Tensile properties of the welded parts were tested after welding. The results show that the maximum tensile strength of TiAl and GH3039 weldment reaches more than 400 MPa and most specimens fracture from TiAl base metal. It is shown that the strength of welded joint is greater than that of TiAl base metal. The fracture morphologies are shown in Fig.2. According to Fig.2a, the fracture is irregular and shows no trace of plastic deformation. It is clearly shown that the crack origin region stretches as a radial shape with slight river pattern. A small number of white γ-TiAl grains are found in the lamellar structure. The fracture plane is perpendicular to the direction of maximum pulling stress. The specimens of welded joints with lower tensile strength all fracture at the weld interface, as shown in Fig.2b. The fracture surface is smooth, and the concentric circles formed by rotating friction can be found on the welding surface. It is also shown that some brittle alloy phases are formed on the welding surface. There is a small amount of TiAl base material adhering to GH3039 alloy on the right side of the fracture surface, which is in the near weld zone (WZ) of TiAl, and the fracture surface fluctuates greatly.

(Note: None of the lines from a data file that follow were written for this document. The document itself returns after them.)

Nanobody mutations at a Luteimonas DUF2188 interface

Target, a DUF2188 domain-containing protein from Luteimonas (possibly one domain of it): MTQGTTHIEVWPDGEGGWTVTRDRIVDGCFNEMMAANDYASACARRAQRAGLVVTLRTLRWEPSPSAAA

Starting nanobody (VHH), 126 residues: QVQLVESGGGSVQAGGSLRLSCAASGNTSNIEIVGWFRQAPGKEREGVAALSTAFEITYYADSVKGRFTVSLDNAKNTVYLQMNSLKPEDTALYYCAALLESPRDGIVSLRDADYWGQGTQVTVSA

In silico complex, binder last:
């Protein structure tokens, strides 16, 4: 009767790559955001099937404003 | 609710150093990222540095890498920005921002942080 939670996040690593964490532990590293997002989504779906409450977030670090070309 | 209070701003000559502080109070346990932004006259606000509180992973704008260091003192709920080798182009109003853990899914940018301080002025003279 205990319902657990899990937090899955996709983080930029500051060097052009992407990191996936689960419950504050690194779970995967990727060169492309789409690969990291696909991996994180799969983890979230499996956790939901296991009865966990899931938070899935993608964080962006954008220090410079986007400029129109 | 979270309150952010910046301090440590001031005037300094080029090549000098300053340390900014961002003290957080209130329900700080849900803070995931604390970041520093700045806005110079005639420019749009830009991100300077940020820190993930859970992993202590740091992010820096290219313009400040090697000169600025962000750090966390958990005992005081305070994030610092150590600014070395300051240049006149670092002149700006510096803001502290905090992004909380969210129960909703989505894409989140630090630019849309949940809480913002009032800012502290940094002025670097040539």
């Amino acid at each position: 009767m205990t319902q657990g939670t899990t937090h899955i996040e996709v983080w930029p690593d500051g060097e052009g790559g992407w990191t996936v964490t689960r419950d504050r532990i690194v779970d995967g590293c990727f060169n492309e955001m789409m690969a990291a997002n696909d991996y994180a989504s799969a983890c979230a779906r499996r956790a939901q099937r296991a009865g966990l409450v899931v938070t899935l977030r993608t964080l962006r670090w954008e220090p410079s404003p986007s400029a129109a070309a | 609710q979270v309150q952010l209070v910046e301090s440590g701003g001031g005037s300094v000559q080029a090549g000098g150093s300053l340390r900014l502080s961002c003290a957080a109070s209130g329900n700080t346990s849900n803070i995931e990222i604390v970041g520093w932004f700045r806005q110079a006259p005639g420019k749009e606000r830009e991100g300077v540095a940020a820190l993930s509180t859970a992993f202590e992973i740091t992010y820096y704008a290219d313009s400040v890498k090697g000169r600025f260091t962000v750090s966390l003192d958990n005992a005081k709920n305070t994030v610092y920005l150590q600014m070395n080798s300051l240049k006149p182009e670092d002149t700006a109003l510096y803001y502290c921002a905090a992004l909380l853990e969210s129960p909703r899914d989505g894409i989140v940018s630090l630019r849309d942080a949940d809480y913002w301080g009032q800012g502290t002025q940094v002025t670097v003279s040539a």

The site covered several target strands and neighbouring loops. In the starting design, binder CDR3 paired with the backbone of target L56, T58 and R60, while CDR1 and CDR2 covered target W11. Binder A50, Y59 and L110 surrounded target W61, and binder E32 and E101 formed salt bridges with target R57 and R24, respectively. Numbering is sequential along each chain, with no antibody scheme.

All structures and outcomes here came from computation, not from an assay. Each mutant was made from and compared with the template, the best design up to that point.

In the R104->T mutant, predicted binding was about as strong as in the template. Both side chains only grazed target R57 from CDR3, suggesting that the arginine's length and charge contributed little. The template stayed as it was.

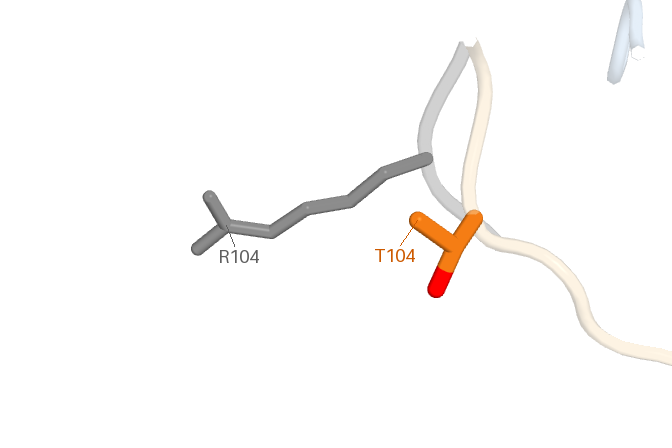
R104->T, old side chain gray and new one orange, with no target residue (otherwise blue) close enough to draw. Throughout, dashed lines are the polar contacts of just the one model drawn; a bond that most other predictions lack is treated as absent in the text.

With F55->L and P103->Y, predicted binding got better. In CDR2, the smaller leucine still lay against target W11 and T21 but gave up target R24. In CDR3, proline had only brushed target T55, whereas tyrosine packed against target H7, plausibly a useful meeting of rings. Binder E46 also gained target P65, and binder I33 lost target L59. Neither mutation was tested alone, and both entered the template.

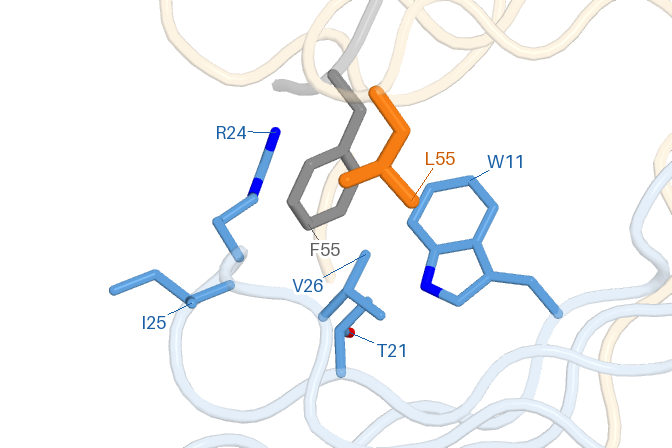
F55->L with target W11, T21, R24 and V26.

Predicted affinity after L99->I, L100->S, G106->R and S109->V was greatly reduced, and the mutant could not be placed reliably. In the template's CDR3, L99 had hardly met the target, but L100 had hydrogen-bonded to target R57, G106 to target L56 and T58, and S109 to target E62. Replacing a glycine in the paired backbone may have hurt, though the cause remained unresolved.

Fig.2 Fracture morphologies of friction welded joints at TiAl based metal side (a) and at weld seam (b)

2.2 Microstructure analysis of joint morphology

After cutting the fracture specimen along the white line in Fig.2b by wire electrical discharge machining (WEDM), WZ microstructure and the crack orientation can be observed completely. The WZ microstructure was analyzed by SEM with BSE image, as shown in Fig.3. According to Fig.3, there are four continuous intermediate phase layers formed at WZ, namely intermediate phase zone (IPZ). WZ includes IPZ and element diffusion zone on both sides. From GH3039 alloy side to TiAl base metal, the four continuous intermediate phase layers are denoted as A, B, C, and D in Fig.3. The secondary cracks are mainly propagated between C and D intermediate phase layers and inside of the C intermediate phase layer, so the fracture performance of C intermediate phase layer is the worst. Near the GH3039 alloy, A and B intermediate phase layers are light gray phases and diffused on gray-white substrates. The gray phase in A and B intermediate phase layers is granular and flocculent, respectively. Both layers have abundant Cr element. The dark grey phases are C and D intermediate phase layers near the TiAl side. Their color is similar to that of TiAl substrate. The only difference is that in D intermediate phase layer, a small number of white particles are dispersed.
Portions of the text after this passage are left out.